WHAT YOU ARE ASKED TO DO => Look below for the line with "P58L with target A46, N50, I53 and N54." and the line with "## 5. F26K, R62N and R76Q". Copy exactly those two lines and every line between, but not the pictures.

Recorded data
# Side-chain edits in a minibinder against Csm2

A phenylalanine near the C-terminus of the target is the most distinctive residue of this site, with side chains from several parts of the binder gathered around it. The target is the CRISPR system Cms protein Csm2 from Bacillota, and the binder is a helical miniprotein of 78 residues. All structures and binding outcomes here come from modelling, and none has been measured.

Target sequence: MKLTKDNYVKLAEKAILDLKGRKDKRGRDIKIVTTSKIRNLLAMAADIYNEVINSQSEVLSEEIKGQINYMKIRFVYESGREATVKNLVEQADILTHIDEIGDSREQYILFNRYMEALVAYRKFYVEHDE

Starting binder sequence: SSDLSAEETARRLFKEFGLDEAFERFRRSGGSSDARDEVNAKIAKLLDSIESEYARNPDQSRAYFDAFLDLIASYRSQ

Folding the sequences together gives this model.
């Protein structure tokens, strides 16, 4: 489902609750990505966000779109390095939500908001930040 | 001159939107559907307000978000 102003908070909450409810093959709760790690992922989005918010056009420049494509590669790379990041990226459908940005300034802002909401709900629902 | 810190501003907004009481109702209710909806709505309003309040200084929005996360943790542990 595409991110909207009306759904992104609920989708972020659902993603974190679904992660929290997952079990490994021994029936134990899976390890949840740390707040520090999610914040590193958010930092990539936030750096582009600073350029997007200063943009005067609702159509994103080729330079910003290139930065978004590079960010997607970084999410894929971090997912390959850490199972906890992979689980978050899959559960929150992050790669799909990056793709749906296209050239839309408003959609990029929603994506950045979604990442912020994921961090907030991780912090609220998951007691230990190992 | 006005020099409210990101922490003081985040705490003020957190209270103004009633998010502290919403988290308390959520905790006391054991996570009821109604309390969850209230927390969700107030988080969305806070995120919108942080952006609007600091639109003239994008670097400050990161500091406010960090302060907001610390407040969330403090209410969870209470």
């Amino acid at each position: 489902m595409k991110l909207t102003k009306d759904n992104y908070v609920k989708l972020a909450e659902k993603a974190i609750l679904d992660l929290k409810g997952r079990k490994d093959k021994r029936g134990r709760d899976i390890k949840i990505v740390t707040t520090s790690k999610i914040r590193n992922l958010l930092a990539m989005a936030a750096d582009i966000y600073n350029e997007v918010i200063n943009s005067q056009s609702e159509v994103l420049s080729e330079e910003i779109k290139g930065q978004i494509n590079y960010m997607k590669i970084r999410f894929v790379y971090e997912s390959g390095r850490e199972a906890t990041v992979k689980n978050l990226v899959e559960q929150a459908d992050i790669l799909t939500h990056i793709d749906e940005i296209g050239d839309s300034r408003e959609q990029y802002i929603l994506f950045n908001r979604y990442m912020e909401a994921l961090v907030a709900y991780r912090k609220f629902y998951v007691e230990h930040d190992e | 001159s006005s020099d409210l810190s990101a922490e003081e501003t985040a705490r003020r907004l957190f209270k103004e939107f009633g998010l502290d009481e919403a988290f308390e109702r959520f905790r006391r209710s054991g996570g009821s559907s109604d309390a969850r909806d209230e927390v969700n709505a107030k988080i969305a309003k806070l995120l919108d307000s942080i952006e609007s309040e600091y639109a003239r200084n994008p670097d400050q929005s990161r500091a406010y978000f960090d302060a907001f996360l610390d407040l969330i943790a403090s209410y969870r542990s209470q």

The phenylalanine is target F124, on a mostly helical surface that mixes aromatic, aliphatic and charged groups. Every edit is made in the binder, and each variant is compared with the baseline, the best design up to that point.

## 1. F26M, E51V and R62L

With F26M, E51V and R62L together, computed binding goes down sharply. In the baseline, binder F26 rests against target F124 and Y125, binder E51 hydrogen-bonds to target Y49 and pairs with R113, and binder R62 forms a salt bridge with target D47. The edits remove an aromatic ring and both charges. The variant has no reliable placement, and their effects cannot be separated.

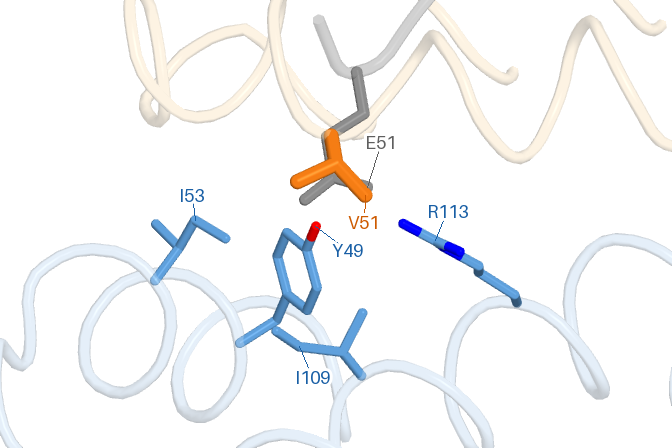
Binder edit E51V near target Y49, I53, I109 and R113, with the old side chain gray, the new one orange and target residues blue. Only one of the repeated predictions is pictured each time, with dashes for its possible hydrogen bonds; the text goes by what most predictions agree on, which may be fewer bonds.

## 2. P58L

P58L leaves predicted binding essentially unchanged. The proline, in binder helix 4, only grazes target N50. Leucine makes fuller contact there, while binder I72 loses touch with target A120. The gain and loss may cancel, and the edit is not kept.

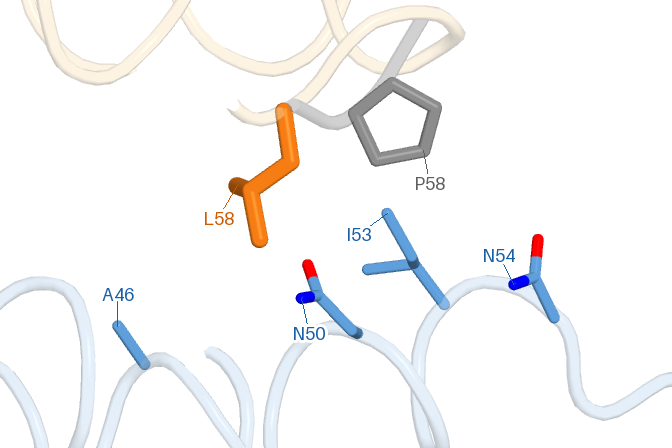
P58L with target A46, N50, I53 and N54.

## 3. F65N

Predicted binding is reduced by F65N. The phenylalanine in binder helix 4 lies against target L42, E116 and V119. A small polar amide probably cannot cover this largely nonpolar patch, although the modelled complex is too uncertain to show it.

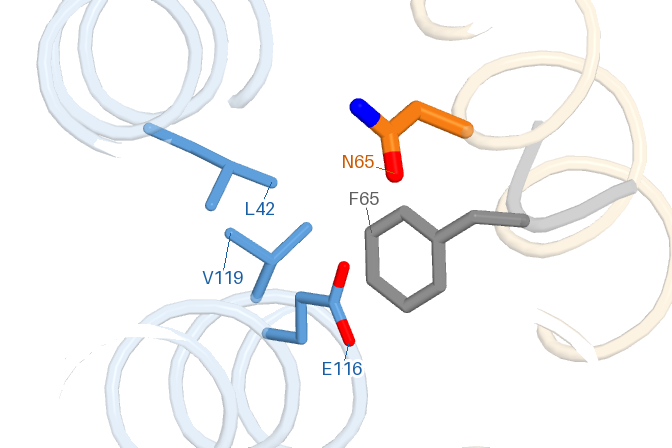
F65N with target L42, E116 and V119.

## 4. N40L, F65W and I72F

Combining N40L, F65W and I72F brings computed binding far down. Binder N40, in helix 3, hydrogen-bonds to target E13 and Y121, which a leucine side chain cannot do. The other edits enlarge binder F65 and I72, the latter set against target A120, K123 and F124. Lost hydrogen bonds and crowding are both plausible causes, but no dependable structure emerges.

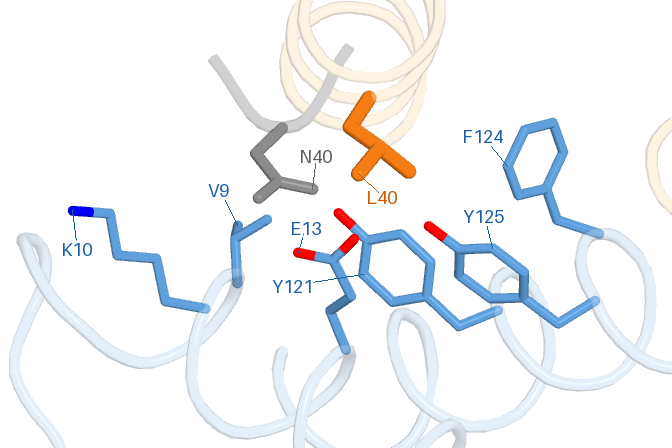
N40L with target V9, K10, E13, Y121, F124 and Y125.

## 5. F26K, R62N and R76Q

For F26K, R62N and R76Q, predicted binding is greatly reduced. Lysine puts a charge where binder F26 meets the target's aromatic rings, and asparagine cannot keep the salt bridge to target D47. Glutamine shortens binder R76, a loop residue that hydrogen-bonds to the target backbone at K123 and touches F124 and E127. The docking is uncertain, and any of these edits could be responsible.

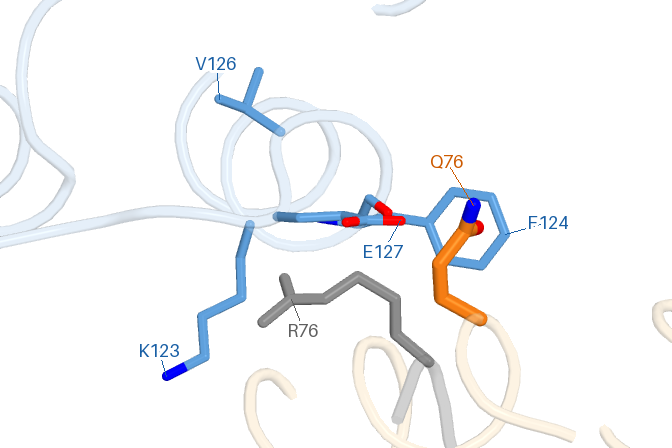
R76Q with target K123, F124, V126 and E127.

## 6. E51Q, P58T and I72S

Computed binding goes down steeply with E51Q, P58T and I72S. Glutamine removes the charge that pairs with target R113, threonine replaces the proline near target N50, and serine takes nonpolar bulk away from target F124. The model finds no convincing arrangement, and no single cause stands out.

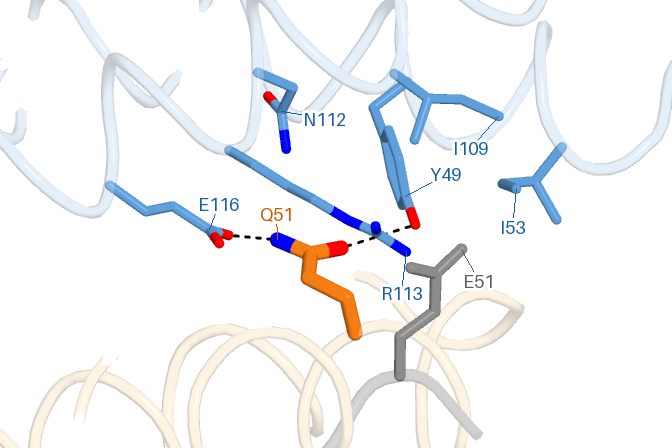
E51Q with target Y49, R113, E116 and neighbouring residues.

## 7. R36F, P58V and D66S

THE COMPLETED TASK =>
P58L with target A46, N50, I53 and N54.

## 3. F65N

Predicted binding is reduced by F65N. The phenylalanine in binder helix 4 lies against target L42, E116 and V119. A small polar amide probably cannot cover this largely nonpolar patch, although the modelled complex is too uncertain to show it.

F65N with target L42, E116 and V119.

## 4. N40L, F65W and I72F

Combining N40L, F65W and I72F brings computed binding far down. Binder N40, in helix 3, hydrogen-bonds to target E13 and Y121, which a leucine side chain cannot do. The other edits enlarge binder F65 and I72, the latter set against target A120, K123 and F124. Lost hydrogen bonds and crowding are both plausible causes, but no dependable structure emerges.

N40L with target V9, K10, E13, Y121, F124 and Y125.

## 5. F26K, R62N and R76Q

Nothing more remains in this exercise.